На полке с пособиями видных писателей по литературному мастерству уже тесновато, замечает Паолетта: здесь и Стивен Кинг, и Урсула Ле Гуин, и Сэмюел Дилейни, и Маргарет Этвуд, и Рэй Брэдбери, и Марио Варгас Льоса. Во многих из этих книг превозносится именно мастерство — то, что можно развить, отточить; то, без чего не будет выдающейся литературной карьеры; то, чем очень хочется похвалиться — причем похвалиться не только собственным мастерством, но и пониманием чужого. Сондерс делает это на примерах Чехова, Толстого, Гоголя и Тургенева; Паолетта говорит, что к «конструированию мира» в их рассказах американский писатель подходит то как к сборке мебели из «Икеи», то как к русской версии игры GTA. Текст рассказов он прерывает собственными замечаниями, составляет списки персонажей и действий, напирает на эффективность, убедительность и скорость, которых достигают русские классики. Впрочем, тех так просто не возьмешь: если Чехова еще удается подвергнуть вивисекции, то, дойдя в конце книги до рассказа Толстого «Алеша Горшок», Сондерс забывает, что должен чему-то учить, и становится восхищенным читателем. Все это, ехидно замечает Паолетта, не поможет читателю написать свой рассказ — но сама фигура Сондерса остается воплощением идеи, что сделать это под силу любому. В каком-то смысле так и есть: сядь и пиши, написал — перечитай, не нравится — переделай; но стоило ли писать ради этого книгу-матрешку, внутри которой — пустота очевидной идеи?
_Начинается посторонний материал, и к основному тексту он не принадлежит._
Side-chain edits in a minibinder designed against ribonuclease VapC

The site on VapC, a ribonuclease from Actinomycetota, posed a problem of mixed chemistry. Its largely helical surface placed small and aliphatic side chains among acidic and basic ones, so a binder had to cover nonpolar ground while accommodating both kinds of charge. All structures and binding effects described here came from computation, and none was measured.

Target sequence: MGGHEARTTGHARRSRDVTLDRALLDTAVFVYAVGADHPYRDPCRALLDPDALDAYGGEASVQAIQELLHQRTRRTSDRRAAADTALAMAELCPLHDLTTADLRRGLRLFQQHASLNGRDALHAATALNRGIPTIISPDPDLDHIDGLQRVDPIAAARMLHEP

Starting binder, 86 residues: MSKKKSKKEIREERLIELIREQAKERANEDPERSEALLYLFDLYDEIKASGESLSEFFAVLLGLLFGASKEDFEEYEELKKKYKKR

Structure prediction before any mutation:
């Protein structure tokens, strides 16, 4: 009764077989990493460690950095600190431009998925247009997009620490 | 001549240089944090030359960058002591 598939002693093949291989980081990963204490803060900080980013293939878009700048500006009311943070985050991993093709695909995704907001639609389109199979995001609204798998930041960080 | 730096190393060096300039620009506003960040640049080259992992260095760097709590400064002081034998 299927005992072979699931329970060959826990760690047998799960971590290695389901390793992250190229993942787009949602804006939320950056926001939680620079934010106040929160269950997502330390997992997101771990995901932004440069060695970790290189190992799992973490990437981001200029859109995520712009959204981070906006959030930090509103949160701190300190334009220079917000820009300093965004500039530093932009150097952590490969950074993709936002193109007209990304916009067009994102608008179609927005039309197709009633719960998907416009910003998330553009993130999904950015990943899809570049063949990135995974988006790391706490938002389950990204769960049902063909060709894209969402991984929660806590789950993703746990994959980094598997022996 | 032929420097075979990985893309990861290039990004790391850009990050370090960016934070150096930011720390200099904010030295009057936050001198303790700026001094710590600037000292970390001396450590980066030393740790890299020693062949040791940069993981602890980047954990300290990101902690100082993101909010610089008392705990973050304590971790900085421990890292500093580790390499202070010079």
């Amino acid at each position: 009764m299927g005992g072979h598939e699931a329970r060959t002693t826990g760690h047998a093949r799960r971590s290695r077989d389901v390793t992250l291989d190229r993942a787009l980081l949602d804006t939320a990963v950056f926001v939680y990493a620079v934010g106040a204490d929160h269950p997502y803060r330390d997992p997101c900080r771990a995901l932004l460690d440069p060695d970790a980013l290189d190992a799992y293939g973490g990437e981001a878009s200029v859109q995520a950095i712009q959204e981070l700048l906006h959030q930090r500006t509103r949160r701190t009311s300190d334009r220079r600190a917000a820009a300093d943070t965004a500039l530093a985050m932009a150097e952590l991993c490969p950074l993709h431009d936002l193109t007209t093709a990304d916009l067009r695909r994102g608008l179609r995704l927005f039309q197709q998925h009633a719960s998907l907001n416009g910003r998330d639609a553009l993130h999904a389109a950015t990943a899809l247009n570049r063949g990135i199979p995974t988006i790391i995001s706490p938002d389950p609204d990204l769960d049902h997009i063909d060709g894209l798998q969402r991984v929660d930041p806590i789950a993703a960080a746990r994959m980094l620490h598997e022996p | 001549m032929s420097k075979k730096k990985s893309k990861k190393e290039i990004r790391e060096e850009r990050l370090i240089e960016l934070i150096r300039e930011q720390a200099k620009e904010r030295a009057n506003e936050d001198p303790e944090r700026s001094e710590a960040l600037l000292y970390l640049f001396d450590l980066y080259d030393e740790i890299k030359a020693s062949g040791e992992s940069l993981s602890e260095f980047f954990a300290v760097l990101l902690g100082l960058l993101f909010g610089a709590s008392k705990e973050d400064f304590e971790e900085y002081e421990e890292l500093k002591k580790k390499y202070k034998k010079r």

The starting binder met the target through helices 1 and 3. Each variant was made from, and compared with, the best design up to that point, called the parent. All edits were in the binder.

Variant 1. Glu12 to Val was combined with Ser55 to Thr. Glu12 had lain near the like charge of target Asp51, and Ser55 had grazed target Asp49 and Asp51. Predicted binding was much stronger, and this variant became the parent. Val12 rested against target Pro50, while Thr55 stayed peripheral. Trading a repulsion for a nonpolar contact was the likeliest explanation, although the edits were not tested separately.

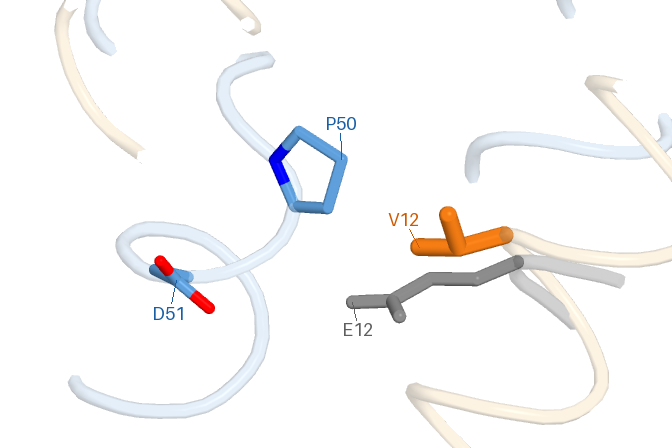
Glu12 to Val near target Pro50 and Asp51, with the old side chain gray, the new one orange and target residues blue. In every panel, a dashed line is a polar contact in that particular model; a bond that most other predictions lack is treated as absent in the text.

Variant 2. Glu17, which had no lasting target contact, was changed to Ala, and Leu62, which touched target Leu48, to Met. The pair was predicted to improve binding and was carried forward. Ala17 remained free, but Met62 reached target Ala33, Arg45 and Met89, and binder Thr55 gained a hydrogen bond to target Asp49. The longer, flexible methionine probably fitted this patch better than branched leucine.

13. В следующем году издательство The Borough Press выпустит антологию эротических рассказов, написанных известными авторами, сообщает Brittle Paper. Авторы действительно известные: среди них Луиза Эрдрич, Марлон Джеймс, Ребекка Маккаи, Чигози Обиома, Пол Теру. Штука в том, что тексты в антологии не будут подписаны. Сами гадайте, у кого какие эротические фантазии. Фокус, кстати, знакомый: в 2016 году выходила антология «Русская поэтическая речь», устроенная по тому же принципу.